The risk of ATE was associated with a well-known cardiovascular disease risk factor: smoking status. According to the most recent lung cancer epidemiologic study, quitting smoking improves overall survival, particularly among women [49]. Based on these findings, lung cancer patients should be advised to modify their lifestyle.

Conflicting data regarding decreased survival subsequent to VTE in cancer patients receiving systemic therapy have been reported in previous research [8,10,19]. In the current study, no significant correlation between the occurrence of thrombosis and OS was observed. Reasons for treatment termination were disease progression, respiratory failure, immune-related adverse events, or infections.
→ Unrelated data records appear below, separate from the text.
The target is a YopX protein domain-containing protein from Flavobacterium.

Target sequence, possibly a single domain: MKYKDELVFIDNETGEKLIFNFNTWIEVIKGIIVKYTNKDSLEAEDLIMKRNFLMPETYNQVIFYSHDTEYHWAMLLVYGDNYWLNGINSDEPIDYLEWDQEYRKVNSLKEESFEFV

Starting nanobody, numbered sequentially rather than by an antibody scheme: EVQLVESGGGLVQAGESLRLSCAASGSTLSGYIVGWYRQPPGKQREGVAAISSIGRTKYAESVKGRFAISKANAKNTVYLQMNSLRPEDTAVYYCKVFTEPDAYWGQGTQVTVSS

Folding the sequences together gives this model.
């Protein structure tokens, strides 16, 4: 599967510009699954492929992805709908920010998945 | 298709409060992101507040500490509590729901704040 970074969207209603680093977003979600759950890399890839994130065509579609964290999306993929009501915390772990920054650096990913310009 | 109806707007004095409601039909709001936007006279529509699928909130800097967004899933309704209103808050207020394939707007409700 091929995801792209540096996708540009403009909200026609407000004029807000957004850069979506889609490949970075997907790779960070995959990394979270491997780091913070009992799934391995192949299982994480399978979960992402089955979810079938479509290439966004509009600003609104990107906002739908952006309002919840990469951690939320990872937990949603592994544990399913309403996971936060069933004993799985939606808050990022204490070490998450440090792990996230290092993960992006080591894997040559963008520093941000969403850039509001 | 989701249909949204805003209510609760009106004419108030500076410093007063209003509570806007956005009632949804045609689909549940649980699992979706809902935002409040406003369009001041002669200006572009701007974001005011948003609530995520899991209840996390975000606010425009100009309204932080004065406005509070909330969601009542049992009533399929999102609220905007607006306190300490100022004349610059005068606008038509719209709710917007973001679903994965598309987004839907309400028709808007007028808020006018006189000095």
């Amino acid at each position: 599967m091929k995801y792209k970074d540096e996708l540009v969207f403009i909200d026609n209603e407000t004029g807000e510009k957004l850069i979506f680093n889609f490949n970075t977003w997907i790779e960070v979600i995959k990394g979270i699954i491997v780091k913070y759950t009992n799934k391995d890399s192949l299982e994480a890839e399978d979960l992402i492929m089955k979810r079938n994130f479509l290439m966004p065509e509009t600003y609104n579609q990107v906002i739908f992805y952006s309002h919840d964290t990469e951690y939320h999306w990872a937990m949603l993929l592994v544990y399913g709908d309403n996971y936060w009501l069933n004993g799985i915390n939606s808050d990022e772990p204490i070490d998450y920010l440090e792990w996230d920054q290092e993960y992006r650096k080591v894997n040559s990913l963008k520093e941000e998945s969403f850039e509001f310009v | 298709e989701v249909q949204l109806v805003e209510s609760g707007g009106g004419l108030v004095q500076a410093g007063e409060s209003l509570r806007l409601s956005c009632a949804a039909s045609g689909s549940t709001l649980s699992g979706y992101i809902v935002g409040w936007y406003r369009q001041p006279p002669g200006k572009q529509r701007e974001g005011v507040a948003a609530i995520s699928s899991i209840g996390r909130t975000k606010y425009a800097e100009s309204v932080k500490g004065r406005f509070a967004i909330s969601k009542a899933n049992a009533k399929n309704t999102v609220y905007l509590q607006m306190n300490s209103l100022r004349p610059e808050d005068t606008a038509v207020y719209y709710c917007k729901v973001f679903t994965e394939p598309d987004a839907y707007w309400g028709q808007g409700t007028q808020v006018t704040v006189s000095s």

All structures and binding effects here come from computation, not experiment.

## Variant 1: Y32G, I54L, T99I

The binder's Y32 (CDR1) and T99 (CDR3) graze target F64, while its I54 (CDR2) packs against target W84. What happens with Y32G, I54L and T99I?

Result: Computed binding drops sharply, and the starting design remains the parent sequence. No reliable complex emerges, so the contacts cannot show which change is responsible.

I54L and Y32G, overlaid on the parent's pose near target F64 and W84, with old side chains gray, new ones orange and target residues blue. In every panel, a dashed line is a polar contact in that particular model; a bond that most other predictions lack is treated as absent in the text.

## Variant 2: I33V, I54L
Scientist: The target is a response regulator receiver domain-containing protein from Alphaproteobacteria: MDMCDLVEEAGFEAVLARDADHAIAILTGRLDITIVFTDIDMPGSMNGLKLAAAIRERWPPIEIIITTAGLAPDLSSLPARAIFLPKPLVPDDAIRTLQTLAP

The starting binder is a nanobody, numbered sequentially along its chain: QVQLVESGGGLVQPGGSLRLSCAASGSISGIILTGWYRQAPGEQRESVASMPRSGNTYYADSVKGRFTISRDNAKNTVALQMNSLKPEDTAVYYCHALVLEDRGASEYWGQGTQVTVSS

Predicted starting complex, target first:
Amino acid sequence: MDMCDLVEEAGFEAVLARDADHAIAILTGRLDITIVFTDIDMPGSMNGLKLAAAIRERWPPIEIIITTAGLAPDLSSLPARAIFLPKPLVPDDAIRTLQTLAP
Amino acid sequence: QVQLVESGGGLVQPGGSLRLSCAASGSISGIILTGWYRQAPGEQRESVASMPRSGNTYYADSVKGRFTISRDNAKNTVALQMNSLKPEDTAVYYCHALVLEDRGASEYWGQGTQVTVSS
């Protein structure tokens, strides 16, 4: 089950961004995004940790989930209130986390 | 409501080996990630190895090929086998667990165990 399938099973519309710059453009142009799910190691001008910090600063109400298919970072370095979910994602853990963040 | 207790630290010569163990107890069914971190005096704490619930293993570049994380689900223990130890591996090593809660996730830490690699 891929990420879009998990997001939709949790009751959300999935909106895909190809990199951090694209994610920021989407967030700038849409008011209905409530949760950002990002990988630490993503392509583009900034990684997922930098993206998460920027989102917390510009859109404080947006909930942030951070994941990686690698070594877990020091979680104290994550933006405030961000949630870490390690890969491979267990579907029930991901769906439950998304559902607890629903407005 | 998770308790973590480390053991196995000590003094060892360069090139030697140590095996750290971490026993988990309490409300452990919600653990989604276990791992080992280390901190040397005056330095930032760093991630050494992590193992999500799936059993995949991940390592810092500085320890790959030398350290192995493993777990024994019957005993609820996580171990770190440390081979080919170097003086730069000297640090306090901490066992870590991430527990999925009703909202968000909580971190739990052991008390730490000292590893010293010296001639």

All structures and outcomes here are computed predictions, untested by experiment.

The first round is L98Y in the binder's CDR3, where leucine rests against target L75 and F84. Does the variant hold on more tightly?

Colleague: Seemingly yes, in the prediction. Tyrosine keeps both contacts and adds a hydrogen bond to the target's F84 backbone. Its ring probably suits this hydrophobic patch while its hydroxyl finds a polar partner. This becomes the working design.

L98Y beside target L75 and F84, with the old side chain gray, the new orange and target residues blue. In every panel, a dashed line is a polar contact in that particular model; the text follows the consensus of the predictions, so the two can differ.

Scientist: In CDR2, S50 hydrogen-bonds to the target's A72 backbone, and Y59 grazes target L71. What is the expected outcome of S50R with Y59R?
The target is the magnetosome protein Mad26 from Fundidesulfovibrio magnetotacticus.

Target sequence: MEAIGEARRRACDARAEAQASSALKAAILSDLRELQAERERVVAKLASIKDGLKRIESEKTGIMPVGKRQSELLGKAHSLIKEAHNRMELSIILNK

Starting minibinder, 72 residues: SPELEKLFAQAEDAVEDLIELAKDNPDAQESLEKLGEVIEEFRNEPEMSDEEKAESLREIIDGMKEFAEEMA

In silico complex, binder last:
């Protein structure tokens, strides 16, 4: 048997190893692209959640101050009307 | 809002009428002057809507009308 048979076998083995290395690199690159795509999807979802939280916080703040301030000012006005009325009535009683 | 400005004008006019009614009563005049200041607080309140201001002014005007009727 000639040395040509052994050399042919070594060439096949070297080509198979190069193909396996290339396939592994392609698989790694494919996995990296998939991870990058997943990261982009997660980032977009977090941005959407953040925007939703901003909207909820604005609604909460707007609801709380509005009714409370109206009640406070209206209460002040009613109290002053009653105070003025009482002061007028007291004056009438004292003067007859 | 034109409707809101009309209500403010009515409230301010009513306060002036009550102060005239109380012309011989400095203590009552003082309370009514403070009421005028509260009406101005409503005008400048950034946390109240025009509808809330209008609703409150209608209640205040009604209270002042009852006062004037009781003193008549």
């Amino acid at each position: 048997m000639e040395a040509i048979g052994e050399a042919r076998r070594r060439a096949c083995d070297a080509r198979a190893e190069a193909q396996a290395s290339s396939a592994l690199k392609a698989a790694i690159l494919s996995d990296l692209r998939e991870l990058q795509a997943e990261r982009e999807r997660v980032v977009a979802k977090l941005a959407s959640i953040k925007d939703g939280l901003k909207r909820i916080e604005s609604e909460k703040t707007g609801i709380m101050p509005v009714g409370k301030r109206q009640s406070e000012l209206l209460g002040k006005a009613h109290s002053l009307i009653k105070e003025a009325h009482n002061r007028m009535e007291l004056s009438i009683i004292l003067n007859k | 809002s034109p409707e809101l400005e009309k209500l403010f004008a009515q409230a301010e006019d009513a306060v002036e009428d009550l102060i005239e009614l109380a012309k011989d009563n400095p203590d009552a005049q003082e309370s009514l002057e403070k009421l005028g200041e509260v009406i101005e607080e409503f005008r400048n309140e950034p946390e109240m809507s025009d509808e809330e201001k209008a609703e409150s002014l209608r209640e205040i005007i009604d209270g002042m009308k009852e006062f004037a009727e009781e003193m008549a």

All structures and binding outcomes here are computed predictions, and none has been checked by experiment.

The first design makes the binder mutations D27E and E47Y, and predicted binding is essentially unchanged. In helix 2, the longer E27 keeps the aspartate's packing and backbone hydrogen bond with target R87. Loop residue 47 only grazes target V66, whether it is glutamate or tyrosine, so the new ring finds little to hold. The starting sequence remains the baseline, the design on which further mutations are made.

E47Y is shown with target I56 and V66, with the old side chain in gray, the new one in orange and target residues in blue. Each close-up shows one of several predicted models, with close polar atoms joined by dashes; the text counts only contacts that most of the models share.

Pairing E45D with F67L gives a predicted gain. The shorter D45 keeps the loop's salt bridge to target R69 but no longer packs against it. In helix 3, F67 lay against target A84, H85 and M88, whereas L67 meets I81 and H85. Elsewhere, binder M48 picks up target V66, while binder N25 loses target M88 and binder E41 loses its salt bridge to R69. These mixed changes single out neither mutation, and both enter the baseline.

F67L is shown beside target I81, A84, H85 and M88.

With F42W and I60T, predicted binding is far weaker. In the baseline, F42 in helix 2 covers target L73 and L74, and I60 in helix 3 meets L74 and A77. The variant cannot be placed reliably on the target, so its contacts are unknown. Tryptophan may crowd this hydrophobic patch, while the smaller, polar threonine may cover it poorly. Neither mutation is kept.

In a multivariate analysis, female sex and blood transfusion were associated with poorer survival. Anemia has been linked to poorer survival rates, disease progression, chemotherapy delays, lower anticancer treatment responses, and decreased blood oxygen transport capacity [50].

5. Conclusions

In summary, our patient cohort with advanced lung cancer was at high risk of developing VTE and ATE. The incidence of thrombotic events under platinum-based therapy, ICIs alone, or combined chemoimmunotherapy did not differ significantly. We found that patients with adenocarcinoma and a prior history of VTE had a particularly high risk for VTE. The Khorana score did not predict the risk of VTE in this cohort correctly. Other scores should be tested in prospective studies to determine a better prophylactic strategy, with histology and prior VTE as additional risk factors. The occurrence of thrombotic events had no impact on overall survival.

The study has significant limitations, including its retrospective single-center design and confounding bias. Patients who had received antithrombotic drugs at the baseline were not excluded. Further prospective studies are required to identify risk factors and biomarkers to more completely comprehend and foresee the risk of VTE and ATE in patients receiving contemporary lung cancer treatment.